Linux's Open Mainframe Project Announces Areas of Focus (sdtimes.com)
New submitter mmoorebz writes: The Linux Foundation is announcing new areas of focus for its Open Mainframe Project. The Open Mainframe Project is a collaborative effort launched six months ago as a focal point for the deployment and use of the Linux OS on the mainframe.
The smallest zMachine last time I checked was 16GB RAM and cost over $50k. You can get fucked with that pricing.
They are *mainframes* they are hardly comparable to desktop PCs.
They do not compete on total RAM or total CPU power. They compete on bus, interconnects, I/O bandwidth, I/O Coprocessors, etc.
In other words, its not the total number of GiB or FLOPS that make them expensive.
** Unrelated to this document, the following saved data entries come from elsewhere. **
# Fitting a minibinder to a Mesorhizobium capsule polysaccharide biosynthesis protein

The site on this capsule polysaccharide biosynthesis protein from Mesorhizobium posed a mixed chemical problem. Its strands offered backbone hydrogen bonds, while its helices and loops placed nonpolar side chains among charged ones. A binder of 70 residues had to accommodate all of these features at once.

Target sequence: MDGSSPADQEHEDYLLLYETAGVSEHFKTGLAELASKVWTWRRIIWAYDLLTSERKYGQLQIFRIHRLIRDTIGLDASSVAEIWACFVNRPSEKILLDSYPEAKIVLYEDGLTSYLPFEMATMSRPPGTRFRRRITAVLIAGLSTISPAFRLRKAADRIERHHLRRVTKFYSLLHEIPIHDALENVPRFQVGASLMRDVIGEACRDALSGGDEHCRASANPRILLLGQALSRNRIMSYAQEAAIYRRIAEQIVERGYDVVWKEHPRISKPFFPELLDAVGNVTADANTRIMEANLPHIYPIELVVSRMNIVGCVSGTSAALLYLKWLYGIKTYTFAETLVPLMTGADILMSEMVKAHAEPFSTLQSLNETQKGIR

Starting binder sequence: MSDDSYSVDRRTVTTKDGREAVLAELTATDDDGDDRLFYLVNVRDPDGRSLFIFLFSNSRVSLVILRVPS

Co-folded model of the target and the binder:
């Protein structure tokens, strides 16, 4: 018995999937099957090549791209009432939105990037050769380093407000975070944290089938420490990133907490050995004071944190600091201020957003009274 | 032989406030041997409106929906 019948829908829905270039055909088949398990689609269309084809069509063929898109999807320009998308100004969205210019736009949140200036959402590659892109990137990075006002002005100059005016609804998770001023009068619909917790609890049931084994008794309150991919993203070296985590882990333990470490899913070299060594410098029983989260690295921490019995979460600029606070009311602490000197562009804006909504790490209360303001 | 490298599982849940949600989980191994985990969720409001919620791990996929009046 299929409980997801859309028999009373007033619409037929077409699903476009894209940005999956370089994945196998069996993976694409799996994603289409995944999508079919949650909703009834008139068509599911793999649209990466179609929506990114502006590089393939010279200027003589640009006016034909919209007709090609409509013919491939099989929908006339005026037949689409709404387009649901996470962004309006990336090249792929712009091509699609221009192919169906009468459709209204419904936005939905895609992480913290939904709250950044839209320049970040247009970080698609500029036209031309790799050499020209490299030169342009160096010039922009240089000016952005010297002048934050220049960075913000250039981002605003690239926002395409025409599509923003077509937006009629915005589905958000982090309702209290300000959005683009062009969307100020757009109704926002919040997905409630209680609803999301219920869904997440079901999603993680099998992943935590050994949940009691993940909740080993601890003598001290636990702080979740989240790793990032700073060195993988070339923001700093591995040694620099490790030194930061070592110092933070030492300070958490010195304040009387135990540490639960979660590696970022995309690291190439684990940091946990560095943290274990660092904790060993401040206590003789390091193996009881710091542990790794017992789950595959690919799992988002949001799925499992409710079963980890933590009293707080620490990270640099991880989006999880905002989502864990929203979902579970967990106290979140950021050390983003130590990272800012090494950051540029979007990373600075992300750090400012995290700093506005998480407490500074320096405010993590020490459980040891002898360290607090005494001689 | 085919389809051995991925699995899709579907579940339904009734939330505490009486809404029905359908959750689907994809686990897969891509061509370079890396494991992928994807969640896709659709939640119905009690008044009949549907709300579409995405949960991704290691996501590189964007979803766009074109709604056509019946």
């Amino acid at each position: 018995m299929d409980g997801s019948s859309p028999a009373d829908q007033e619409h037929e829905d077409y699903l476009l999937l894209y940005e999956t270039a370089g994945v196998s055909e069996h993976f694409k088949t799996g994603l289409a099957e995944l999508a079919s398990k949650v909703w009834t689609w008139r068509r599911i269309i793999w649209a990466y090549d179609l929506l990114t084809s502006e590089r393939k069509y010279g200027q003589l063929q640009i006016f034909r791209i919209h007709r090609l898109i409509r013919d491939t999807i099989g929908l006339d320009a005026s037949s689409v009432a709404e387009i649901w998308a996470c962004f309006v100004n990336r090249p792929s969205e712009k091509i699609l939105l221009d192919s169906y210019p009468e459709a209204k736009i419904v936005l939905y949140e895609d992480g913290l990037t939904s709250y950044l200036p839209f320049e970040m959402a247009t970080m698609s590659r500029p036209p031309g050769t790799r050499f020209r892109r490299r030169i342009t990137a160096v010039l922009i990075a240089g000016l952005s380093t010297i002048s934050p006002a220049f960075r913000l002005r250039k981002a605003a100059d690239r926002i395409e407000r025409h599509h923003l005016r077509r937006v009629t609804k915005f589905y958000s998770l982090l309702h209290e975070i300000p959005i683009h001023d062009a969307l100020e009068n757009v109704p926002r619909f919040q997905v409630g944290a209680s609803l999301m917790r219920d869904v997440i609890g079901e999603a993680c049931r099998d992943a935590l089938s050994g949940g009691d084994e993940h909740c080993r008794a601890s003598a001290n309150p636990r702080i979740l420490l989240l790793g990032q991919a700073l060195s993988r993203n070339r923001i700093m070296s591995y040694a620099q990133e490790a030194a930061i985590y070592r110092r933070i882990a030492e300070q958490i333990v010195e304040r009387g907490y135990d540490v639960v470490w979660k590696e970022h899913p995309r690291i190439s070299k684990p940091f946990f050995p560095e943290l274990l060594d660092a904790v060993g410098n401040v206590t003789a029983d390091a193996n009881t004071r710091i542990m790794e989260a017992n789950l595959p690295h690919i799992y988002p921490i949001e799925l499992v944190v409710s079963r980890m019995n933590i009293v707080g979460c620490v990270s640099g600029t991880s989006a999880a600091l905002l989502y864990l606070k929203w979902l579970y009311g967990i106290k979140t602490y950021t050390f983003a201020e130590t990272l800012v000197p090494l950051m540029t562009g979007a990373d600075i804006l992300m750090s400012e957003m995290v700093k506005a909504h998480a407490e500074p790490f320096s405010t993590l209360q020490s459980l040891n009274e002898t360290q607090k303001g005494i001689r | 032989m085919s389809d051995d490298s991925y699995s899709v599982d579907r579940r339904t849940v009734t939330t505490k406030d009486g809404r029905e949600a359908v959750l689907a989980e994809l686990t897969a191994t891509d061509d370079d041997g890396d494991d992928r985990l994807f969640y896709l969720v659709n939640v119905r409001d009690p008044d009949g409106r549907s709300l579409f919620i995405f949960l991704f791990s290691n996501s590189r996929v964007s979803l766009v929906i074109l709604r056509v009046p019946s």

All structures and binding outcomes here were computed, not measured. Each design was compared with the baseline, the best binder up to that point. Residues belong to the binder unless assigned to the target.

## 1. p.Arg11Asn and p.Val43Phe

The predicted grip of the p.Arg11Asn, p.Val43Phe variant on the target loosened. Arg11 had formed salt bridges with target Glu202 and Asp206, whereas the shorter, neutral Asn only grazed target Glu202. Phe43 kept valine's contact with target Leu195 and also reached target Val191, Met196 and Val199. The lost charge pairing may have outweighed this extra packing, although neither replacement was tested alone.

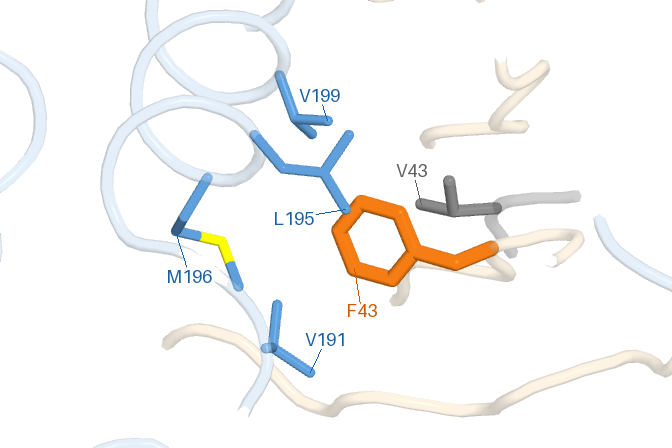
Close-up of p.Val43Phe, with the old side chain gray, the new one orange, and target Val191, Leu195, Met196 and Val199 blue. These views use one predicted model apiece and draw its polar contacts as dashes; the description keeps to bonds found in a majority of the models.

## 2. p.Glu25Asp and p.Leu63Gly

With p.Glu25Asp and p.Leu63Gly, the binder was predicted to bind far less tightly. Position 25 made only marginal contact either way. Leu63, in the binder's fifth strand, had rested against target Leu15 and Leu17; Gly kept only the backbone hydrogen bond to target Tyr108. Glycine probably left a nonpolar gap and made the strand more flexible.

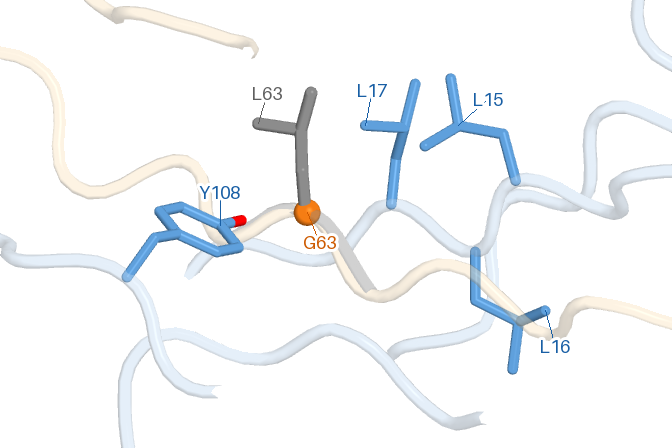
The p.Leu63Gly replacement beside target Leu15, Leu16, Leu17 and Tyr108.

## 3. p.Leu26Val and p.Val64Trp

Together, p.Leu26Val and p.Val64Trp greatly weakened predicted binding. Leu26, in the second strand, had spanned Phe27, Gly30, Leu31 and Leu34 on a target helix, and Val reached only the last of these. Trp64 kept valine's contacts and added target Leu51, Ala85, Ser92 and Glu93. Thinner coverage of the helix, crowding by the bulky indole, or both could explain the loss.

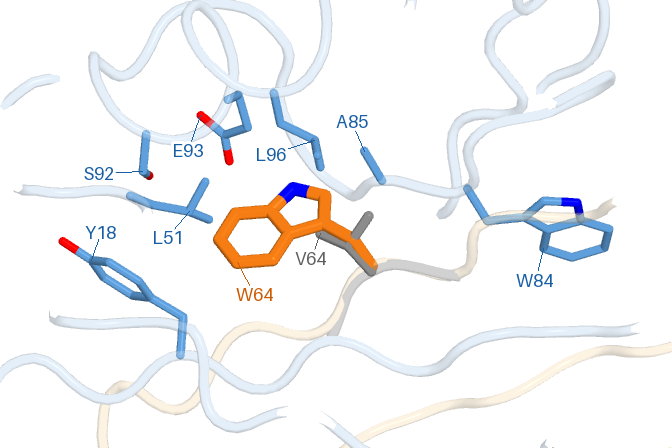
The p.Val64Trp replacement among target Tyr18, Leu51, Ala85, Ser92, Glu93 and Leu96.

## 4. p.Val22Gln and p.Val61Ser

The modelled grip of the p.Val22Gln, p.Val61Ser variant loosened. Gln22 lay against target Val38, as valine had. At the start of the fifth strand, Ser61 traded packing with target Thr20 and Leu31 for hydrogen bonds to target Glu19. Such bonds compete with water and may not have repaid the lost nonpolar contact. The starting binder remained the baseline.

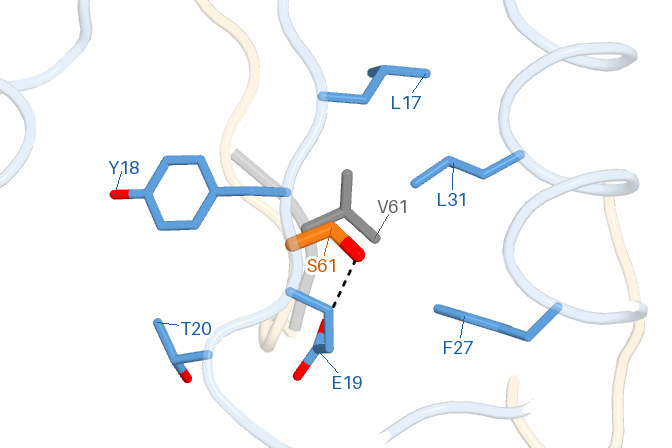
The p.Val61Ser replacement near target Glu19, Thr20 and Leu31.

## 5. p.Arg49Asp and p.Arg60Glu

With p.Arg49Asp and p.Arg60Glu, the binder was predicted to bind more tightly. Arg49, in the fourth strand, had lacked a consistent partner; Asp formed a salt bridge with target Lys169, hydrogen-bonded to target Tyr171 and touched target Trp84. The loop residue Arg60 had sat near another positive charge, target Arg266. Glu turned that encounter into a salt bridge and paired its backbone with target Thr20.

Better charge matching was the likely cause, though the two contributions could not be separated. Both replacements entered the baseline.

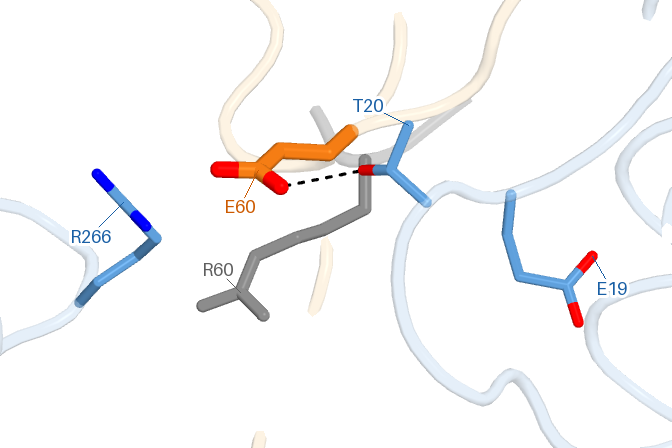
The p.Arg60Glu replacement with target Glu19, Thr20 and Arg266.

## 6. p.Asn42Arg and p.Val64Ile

It's the fact that you can - e.g. - take thoese GiB and FLOPS, partition them into 200 instances, run 200x Linux installation on them, and each will be guaranteed access to at least 1/200th of the GiB and FLOPS with no overhead, despite the 199 instance running nearby.
Another way to put it: if you want to buld to the same specs out of commodity x86 hardware, it's also going to cost you around $50k not because of the RAM modules or the CPUs, but because of the highend Infiniband fabric that you'll need to put between your nodes to reach the same IO perfs.